Solar PV Sites in Full Swing for Eskom

Solar-panel

Solar PV sites in full swing for Eskom

South African state-owned power utility, Eskom, announced on Monday that its six solar photovoltaic (PV) sites are in full operation, with a total installed capacity of 2,500kW.

The utility stressed that it remains committed to reducing its carbon footprint and is doing its part in helping the country transition to become a low carbon economy.

Expanding solar PV installations

The solar PV sites are located at the Kendal power station in Mpumalanga, the Lethabo power station in the Free State, Eskom’s offices in Rosherville (Johannesburg), Sunilaws (East London) and two at its head office Megawatt Park (Johannesburg) – one on the rooftop and one on the carports, the utility explained.

The company added that these installations form part of its national energy efficiency strategy.

“A further two sites at Mkondeni, Pietermaritzburg and Bellville, Cape Town are under construction and commissioning respectively,” the utility said in a company statement.

The company added: “All the PV sites in commercial operation are now operating at almost 100% availability and performance ratios well within the manufacturers’ guarantees.

“All energy generated is used for self-consumption at the various office blocks or power stations.”

Pilot PV plants

Eskom explained: “Some of the solar PV plants are pilot plants with different types of configuration being tested. At Kendal, for instance, we have installed a fixed-axis tilted at 20 degrees, single axis tracking at Lethabo, fixed axis PV panels for car parks and dual-axis tracking concentrating photovoltaics (CPVs) at Megawatt Park.
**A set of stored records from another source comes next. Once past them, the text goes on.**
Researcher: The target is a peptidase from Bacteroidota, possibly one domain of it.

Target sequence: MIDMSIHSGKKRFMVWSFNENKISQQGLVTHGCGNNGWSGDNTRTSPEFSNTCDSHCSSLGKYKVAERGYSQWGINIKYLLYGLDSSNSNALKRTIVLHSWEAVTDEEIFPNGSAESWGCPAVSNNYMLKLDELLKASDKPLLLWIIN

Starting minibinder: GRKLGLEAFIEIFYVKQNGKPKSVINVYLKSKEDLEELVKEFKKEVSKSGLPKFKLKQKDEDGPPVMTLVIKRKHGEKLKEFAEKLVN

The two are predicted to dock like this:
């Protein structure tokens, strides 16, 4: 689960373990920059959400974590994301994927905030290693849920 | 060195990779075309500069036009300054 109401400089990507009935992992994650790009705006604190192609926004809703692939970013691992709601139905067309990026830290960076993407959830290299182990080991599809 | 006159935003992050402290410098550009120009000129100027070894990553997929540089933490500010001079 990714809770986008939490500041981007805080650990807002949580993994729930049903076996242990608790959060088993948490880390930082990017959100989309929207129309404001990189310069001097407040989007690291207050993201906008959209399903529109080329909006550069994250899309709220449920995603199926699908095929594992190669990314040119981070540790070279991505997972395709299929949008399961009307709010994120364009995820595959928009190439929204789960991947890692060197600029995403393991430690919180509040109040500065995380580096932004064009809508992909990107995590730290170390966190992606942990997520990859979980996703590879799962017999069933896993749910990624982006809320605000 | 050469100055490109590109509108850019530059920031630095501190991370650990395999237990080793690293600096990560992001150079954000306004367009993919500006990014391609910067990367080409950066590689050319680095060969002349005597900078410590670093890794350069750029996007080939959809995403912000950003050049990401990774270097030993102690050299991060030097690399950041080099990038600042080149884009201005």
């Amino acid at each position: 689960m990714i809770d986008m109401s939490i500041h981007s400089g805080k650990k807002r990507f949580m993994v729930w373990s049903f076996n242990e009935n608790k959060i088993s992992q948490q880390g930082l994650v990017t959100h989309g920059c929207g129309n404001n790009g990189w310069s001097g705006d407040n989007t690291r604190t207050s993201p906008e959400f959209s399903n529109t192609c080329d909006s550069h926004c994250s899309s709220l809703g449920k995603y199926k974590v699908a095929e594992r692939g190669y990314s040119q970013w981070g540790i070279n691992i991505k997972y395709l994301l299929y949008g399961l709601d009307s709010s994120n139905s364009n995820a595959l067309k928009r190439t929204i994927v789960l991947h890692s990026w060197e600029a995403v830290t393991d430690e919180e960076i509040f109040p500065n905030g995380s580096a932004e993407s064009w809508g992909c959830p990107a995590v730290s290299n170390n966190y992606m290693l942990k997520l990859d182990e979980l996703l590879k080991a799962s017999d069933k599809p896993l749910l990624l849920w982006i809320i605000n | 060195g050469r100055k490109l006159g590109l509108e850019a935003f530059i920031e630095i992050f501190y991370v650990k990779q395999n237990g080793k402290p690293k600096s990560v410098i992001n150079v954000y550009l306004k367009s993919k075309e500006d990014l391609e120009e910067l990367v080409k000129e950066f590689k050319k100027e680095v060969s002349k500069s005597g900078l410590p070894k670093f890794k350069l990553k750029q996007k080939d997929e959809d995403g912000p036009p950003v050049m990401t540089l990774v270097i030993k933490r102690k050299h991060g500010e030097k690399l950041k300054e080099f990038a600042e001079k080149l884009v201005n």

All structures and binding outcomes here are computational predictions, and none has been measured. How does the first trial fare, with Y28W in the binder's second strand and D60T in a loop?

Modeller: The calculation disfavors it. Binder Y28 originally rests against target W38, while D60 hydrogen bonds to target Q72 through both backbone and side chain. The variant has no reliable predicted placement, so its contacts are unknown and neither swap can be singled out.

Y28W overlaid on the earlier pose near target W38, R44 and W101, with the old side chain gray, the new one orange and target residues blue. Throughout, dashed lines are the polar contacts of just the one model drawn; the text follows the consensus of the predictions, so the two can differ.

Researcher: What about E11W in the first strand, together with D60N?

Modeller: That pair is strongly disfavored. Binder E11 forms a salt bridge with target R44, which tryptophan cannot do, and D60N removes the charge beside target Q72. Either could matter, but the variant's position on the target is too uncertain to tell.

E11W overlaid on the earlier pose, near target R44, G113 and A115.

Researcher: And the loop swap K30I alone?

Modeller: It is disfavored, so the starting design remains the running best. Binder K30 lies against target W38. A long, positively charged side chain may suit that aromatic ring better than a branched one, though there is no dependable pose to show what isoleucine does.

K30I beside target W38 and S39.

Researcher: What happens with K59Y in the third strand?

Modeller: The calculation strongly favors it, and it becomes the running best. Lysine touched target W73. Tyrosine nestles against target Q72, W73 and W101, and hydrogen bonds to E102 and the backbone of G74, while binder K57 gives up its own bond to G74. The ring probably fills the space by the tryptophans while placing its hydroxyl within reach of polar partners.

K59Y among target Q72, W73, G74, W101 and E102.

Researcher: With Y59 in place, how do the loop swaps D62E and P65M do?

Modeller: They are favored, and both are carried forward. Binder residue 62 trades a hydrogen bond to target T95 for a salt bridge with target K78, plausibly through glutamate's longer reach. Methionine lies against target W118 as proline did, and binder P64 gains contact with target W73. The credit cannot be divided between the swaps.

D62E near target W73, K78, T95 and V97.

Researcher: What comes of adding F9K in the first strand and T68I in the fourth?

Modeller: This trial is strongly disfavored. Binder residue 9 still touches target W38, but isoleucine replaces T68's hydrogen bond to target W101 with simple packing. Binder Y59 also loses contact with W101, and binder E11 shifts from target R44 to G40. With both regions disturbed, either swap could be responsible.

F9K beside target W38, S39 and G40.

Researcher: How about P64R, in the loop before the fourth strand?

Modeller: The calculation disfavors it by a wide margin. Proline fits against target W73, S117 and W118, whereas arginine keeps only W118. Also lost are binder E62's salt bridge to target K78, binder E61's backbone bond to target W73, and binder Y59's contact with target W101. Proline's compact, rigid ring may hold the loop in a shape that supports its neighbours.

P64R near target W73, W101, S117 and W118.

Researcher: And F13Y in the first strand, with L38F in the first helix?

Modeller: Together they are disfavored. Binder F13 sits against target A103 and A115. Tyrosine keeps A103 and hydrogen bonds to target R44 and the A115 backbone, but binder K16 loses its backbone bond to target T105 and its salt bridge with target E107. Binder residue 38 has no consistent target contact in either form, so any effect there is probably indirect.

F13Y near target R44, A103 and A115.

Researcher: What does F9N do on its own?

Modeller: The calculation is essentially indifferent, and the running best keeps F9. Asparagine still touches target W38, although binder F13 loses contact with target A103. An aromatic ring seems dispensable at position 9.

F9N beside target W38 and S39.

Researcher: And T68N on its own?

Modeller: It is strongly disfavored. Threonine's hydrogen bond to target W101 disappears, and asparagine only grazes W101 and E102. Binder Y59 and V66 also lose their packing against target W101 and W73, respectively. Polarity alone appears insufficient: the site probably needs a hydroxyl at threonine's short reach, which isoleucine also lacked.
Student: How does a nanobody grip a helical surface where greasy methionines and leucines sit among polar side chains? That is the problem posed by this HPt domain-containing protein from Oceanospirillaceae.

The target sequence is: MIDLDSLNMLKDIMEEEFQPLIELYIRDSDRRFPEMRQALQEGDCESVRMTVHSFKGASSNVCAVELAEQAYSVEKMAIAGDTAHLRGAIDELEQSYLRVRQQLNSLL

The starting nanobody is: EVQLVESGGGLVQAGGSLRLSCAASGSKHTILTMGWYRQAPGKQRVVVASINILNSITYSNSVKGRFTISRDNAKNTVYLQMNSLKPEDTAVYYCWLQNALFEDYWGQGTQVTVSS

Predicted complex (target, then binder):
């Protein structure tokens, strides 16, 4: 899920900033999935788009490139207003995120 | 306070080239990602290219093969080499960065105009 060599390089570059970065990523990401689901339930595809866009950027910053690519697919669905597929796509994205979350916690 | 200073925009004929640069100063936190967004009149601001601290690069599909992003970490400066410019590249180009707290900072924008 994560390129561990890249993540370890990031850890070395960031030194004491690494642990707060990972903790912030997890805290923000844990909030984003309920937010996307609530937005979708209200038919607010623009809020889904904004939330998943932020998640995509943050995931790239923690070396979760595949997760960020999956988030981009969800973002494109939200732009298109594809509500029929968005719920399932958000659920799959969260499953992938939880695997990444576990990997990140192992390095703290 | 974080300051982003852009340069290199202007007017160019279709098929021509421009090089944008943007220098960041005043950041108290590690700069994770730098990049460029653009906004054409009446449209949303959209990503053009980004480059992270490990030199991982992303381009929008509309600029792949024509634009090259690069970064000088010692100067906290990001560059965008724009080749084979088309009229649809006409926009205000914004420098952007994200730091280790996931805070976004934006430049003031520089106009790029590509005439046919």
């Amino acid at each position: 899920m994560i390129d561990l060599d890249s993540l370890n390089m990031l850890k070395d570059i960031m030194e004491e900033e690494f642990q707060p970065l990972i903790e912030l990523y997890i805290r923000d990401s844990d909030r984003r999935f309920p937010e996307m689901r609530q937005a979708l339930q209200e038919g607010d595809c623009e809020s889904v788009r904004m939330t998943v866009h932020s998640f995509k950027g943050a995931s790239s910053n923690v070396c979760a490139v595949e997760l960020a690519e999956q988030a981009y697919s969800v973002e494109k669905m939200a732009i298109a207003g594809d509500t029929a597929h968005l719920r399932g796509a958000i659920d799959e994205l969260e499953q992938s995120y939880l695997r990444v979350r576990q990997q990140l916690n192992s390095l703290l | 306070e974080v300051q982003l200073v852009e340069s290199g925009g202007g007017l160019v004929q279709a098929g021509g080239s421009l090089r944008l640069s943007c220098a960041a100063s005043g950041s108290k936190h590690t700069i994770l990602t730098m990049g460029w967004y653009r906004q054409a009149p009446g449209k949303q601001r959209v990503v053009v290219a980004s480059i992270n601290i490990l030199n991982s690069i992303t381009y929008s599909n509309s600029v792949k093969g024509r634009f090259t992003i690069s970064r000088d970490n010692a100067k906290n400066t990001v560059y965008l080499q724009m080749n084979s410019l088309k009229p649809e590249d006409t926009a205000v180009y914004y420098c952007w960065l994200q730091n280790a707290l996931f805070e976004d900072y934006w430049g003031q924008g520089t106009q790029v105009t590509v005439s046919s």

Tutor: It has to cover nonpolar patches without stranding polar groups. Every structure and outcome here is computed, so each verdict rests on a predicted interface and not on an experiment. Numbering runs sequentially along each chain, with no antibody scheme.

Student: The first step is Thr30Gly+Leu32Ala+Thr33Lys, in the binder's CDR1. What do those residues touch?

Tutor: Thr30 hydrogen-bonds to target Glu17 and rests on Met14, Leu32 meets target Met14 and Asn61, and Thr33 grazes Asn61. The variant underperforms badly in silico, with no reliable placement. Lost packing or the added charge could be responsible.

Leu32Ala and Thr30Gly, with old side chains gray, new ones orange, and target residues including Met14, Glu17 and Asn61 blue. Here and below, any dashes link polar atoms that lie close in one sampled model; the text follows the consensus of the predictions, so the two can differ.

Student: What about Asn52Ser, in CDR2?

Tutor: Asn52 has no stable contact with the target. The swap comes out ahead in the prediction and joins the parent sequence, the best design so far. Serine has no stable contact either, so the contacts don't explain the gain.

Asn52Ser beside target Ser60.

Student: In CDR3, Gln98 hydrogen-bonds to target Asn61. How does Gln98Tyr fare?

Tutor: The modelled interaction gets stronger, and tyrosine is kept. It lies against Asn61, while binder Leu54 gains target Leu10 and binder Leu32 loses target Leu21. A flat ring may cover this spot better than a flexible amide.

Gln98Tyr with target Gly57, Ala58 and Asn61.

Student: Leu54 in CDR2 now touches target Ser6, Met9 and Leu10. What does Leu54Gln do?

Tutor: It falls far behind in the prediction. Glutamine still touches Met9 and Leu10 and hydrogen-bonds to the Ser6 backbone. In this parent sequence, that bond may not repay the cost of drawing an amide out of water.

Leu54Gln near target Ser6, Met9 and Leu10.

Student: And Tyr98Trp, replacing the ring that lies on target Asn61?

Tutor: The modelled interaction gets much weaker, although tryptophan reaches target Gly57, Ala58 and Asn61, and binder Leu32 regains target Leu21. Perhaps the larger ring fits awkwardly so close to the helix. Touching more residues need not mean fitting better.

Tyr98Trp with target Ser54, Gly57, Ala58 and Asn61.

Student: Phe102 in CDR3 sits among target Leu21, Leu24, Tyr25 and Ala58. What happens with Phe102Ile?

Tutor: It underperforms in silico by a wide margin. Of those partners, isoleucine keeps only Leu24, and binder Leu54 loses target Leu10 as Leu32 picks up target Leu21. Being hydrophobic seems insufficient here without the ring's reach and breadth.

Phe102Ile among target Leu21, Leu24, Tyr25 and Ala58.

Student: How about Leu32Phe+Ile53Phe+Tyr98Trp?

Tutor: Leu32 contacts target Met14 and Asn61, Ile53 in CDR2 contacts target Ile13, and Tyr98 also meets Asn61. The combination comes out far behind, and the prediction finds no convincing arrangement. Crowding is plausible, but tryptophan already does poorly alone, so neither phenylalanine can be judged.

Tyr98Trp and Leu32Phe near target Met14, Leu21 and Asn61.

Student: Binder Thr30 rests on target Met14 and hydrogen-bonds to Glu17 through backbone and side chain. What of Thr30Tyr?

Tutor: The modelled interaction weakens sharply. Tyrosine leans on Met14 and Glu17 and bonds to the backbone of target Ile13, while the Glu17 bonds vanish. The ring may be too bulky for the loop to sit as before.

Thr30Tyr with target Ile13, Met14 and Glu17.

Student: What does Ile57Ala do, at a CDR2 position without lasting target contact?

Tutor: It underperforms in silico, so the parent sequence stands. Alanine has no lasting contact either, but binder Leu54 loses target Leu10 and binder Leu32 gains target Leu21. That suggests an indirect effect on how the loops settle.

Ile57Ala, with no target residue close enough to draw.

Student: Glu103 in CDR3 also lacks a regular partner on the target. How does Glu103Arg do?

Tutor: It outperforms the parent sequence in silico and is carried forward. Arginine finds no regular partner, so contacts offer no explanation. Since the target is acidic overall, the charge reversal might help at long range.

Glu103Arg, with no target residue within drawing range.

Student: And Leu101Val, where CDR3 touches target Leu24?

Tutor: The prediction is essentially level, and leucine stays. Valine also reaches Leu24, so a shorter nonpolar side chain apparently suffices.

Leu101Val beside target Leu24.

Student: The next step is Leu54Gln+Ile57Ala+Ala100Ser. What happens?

“We are fast building up skills, expertise and capability in project development, construction as well operations and maintenance of solar PV plant, poised for further developments and rollout to more Eskom offices and power stations.”

Smart news

In other Eskom news, the utility recently announced that with the correct skill-set and knowledge, the engineering fraternity will use smart grids to re-energize an aging system to stimulate growth and socio-economic development for the consumer of the future.

Addressing a group of engineers at a conference last week, Eskom’s group chief executive Brian Molefe said: “Research and development and conferences of this nature are critical to address our specific needs to build local skills and capability to take us forward as a nation and a continent.”